陈漠:“……”

    所以,他们两真的是朋友吗?陈漠困惑。

    李浬仁的情况跟严琰差不多,他虽然不上淘宝,也不收包裹,更不可能跟陆天一语音,但是他经常会躲到二楼的个人工作室里玩陶器。

    以至于陈漠观察半天发现,很多客人进了店里头,竟找不到人!想买东西都不知道要问谁。

    这时陈漠只得硬着头皮上来接客了。

    顾客看到陈漠穿着一件略大的素色围裙,帅气逼人,心情都变好了。

    不过他们的问题陈漠不怎么回答得上,他只能根据标好的价格来收钱,忙乎了一会儿,严琰才从不知道的哪个地方钻了出来。

    “开张了?”

    陈漠:“……嗯,卖了一个花瓶。”

    “你什么时候去买菜啊?”严琰问,“从这里去菜市场不近吧?你要不要提前一点去?”

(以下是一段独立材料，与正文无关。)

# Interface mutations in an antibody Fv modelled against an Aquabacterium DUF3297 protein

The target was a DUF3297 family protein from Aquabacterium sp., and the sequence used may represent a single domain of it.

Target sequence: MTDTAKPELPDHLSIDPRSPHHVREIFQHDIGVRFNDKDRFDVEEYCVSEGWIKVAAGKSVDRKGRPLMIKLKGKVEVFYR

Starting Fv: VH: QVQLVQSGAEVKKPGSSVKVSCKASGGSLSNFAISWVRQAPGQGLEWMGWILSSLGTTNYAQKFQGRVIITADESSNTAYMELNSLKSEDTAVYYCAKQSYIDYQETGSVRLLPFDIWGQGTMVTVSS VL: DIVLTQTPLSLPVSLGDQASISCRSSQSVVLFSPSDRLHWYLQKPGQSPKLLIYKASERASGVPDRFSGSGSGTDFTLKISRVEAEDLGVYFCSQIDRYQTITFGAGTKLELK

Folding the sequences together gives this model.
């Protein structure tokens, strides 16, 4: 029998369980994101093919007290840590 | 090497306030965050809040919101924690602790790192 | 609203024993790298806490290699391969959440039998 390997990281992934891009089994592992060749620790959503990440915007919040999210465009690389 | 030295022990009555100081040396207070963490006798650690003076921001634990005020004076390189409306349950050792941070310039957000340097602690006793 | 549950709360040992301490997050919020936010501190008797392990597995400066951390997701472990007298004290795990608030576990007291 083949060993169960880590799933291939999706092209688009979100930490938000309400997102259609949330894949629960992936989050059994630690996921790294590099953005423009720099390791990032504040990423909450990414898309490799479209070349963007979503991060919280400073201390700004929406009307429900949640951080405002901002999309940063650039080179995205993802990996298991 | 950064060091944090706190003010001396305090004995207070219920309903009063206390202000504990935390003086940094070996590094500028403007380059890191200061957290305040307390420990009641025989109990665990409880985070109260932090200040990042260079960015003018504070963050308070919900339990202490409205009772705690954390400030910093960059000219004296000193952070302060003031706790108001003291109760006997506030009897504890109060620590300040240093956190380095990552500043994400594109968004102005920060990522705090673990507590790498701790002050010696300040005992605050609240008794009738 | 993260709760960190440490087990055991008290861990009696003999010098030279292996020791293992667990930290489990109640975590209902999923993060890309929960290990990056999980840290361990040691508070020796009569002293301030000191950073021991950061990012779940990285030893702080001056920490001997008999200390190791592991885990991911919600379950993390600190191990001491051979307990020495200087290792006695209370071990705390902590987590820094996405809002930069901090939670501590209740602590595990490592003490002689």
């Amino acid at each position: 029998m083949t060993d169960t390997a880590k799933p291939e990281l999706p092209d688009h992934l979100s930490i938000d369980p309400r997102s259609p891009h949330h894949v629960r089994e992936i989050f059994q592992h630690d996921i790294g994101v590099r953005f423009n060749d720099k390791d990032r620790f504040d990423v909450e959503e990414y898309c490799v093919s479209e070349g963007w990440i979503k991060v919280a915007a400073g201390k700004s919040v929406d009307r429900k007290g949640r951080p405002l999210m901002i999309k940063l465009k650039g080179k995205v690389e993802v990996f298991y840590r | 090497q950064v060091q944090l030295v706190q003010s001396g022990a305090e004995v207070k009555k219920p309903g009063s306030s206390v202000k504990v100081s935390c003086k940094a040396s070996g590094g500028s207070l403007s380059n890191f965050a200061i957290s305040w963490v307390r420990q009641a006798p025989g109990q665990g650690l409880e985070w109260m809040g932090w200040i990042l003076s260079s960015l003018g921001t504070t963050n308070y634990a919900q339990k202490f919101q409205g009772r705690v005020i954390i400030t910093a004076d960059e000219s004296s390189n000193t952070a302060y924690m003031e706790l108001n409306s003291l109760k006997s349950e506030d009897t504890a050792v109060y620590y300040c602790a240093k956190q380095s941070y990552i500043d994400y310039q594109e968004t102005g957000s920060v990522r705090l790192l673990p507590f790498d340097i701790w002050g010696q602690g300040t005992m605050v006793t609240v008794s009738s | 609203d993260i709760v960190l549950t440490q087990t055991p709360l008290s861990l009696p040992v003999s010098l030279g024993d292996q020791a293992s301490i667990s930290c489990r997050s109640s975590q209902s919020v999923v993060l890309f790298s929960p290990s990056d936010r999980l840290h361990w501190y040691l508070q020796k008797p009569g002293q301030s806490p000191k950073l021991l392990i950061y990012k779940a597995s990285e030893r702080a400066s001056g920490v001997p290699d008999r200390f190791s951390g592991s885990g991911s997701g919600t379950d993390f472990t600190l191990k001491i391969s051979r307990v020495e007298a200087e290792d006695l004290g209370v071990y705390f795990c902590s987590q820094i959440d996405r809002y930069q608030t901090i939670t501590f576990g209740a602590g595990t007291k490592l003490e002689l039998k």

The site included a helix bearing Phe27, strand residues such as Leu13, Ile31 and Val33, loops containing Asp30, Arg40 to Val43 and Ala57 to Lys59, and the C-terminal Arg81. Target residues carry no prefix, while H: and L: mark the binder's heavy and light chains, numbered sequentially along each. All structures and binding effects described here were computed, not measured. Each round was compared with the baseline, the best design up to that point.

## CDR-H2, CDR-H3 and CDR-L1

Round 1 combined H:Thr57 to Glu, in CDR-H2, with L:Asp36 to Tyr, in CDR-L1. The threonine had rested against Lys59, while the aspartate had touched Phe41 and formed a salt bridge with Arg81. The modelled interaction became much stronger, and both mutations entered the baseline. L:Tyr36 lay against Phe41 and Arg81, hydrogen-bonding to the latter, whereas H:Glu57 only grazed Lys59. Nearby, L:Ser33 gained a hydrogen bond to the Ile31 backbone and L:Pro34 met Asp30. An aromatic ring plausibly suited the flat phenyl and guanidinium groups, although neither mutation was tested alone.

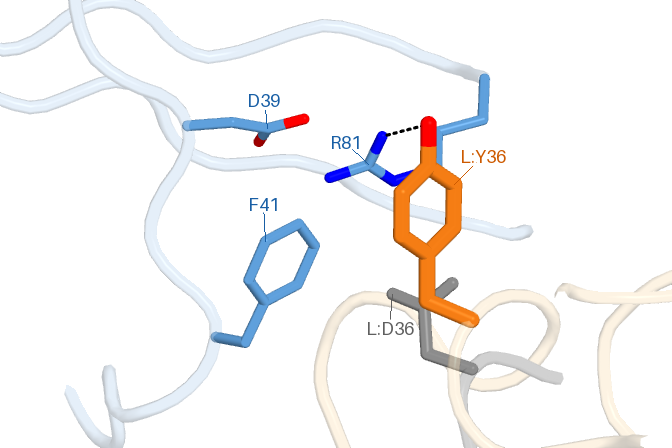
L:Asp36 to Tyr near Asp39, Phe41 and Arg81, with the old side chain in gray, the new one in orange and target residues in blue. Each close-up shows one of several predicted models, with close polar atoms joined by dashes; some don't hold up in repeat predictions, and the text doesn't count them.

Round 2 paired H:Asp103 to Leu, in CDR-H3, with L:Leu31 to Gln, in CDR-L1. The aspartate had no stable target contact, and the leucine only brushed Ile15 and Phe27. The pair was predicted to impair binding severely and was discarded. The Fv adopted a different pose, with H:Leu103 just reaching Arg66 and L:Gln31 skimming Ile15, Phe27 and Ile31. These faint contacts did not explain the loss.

    陈漠看了下时间,这才九点钟:“会不会有点早?”

    “没事没事,”严琰摆手,“时间宽裕的话,你就市区里逛逛。看到什么喜欢的你就买买买,拿回来找老板报账,反正他钱多得要命,不报白不报。”

    陈漠:“……”

    陈漠觉得出去前还是和李老板报告一下比较好。

    于是他把围裙摘下挂好后,上了二楼。

    二楼是个木质小隔间,陈漠踩在楼梯和地板上,都会发出清脆悦耳的响声。

    隔间的门开着,李浬仁穿着格子围裙正在做陶器。

    隔间的窗户打开着,窗户外种有花草,风吹进来时带着一缕清香。阳光正好,打在李浬仁瘦高的身体上,如同浸泡在染了蜜的牛奶里。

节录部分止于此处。